----- EXCERPTED DATA

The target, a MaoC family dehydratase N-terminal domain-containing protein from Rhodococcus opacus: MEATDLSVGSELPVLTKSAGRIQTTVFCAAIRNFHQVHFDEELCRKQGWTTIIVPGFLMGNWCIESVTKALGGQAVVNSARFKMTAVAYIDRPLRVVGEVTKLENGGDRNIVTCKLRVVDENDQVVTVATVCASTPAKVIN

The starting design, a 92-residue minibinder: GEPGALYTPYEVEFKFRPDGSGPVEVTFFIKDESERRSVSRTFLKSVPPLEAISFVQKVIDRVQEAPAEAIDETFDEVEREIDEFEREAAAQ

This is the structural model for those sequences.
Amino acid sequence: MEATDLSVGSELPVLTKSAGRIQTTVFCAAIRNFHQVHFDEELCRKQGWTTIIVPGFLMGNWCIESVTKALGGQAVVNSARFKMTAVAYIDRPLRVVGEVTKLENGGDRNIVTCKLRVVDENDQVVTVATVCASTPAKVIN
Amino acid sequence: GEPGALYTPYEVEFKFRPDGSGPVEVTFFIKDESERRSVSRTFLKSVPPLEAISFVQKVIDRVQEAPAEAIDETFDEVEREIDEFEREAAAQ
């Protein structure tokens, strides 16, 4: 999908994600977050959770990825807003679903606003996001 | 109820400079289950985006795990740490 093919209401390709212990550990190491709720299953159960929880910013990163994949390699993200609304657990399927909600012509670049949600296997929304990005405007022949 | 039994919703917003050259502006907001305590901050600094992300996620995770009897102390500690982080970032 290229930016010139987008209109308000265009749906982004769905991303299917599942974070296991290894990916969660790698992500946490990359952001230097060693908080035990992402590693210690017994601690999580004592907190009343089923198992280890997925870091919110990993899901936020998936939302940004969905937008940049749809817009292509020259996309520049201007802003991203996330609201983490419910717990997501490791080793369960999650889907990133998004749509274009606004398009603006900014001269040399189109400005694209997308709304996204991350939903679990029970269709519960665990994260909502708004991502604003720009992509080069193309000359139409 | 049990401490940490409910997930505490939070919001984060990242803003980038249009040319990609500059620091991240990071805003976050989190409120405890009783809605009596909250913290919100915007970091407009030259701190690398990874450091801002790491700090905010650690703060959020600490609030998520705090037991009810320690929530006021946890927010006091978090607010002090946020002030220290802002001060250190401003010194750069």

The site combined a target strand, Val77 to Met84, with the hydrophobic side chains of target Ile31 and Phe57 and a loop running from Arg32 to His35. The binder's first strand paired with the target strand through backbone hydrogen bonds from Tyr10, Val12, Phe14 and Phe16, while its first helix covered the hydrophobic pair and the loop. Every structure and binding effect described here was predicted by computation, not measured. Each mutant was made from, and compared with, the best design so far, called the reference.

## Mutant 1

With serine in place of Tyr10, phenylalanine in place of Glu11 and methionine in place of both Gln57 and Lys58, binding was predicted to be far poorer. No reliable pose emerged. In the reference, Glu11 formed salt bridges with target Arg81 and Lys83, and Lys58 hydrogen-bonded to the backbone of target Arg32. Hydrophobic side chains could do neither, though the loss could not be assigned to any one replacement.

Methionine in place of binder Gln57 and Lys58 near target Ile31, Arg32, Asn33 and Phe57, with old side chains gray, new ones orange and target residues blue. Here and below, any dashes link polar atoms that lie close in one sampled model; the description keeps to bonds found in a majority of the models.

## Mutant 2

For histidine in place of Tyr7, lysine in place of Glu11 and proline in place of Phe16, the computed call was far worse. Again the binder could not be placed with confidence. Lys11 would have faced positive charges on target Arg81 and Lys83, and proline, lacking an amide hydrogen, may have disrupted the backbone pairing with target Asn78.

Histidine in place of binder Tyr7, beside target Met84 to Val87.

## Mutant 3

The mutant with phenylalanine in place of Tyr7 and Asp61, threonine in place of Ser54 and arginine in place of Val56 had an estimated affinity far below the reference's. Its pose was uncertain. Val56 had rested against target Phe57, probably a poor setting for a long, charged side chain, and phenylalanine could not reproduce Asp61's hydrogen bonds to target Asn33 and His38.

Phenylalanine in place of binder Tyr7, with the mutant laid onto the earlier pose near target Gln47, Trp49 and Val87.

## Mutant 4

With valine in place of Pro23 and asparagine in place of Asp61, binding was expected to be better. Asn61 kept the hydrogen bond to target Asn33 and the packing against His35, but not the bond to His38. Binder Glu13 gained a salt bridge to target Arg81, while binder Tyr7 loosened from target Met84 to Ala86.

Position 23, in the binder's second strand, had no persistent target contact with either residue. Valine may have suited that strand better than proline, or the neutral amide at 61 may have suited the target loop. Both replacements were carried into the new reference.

----------

## WHAT IS EXPECTED:
Word for word, retype all of the entries above.

## THE ANSWER:
The target, a MaoC family dehydratase N-terminal domain-containing protein from Rhodococcus opacus: MEATDLSVGSELPVLTKSAGRIQTTVFCAAIRNFHQVHFDEELCRKQGWTTIIVPGFLMGNWCIESVTKALGGQAVVNSARFKMTAVAYIDRPLRVVGEVTKLENGGDRNIVTCKLRVVDENDQVVTVATVCASTPAKVIN

The starting design, a 92-residue minibinder: GEPGALYTPYEVEFKFRPDGSGPVEVTFFIKDESERRSVSRTFLKSVPPLEAISFVQKVIDRVQEAPAEAIDETFDEVEREIDEFEREAAAQ

This is the structural model for those sequences.
Amino acid sequence: MEATDLSVGSELPVLTKSAGRIQTTVFCAAIRNFHQVHFDEELCRKQGWTTIIVPGFLMGNWCIESVTKALGGQAVVNSARFKMTAVAYIDRPLRVVGEVTKLENGGDRNIVTCKLRVVDENDQVVTVATVCASTPAKVIN
Amino acid sequence: GEPGALYTPYEVEFKFRPDGSGPVEVTFFIKDESERRSVSRTFLKSVPPLEAISFVQKVIDRVQEAPAEAIDETFDEVEREIDEFEREAAAQ
């Protein structure tokens, strides 16, 4: 999908994600977050959770990825807003679903606003996001 | 109820400079289950985006795990740490 093919209401390709212990550990190491709720299953159960929880910013990163994949390699993200609304657990399927909600012509670049949600296997929304990005405007022949 | 039994919703917003050259502006907001305590901050600094992300996620995770009897102390500690982080970032 290229930016010139987008209109308000265009749906982004769905991303299917599942974070296991290894990916969660790698992500946490990359952001230097060693908080035990992402590693210690017994601690999580004592907190009343089923198992280890997925870091919110990993899901936020998936939302940004969905937008940049749809817009292509020259996309520049201007802003991203996330609201983490419910717990997501490791080793369960999650889907990133998004749509274009606004398009603006900014001269040399189109400005694209997308709304996204991350939903679990029970269709519960665990994260909502708004991502604003720009992509080069193309000359139409 | 049990401490940490409910997930505490939070919001984060990242803003980038249009040319990609500059620091991240990071805003976050989190409120405890009783809605009596909250913290919100915007970091407009030259701190690398990874450091801002790491700090905010650690703060959020600490609030998520705090037991009810320690929530006021946890927010006091978090607010002090946020002030220290802002001060250190401003010194750069």

The site combined a target strand, Val77 to Met84, with the hydrophobic side chains of target Ile31 and Phe57 and a loop running from Arg32 to His35. The binder's first strand paired with the target strand through backbone hydrogen bonds from Tyr10, Val12, Phe14 and Phe16, while its first helix covered the hydrophobic pair and the loop. Every structure and binding effect described here was predicted by computation, not measured. Each mutant was made from, and compared with, the best design so far, called the reference.

## Mutant 1

With serine in place of Tyr10, phenylalanine in place of Glu11 and methionine in place of both Gln57 and Lys58, binding was predicted to be far poorer. No reliable pose emerged. In the reference, Glu11 formed salt bridges with target Arg81 and Lys83, and Lys58 hydrogen-bonded to the backbone of target Arg32. Hydrophobic side chains could do neither, though the loss could not be assigned to any one replacement.

Methionine in place of binder Gln57 and Lys58 near target Ile31, Arg32, Asn33 and Phe57, with old side chains gray, new ones orange and target residues blue. Here and below, any dashes link polar atoms that lie close in one sampled model; the description keeps to bonds found in a majority of the models.

## Mutant 2

For histidine in place of Tyr7, lysine in place of Glu11 and proline in place of Phe16, the computed call was far worse. Again the binder could not be placed with confidence. Lys11 would have faced positive charges on target Arg81 and Lys83, and proline, lacking an amide hydrogen, may have disrupted the backbone pairing with target Asn78.

Histidine in place of binder Tyr7, beside target Met84 to Val87.

## Mutant 3

The mutant with phenylalanine in place of Tyr7 and Asp61, threonine in place of Ser54 and arginine in place of Val56 had an estimated affinity far below the reference's. Its pose was uncertain. Val56 had rested against target Phe57, probably a poor setting for a long, charged side chain, and phenylalanine could not reproduce Asp61's hydrogen bonds to target Asn33 and His38.

Phenylalanine in place of binder Tyr7, with the mutant laid onto the earlier pose near target Gln47, Trp49 and Val87.

## Mutant 4

With valine in place of Pro23 and asparagine in place of Asp61, binding was expected to be better. Asn61 kept the hydrogen bond to target Asn33 and the packing against His35, but not the bond to His38. Binder Glu13 gained a salt bridge to target Arg81, while binder Tyr7 loosened from target Met84 to Ala86.

Position 23, in the binder's second strand, had no persistent target contact with either residue. Valine may have suited that strand better than proline, or the neutral amide at 61 may have suited the target loop. Both replacements were carried into the new reference.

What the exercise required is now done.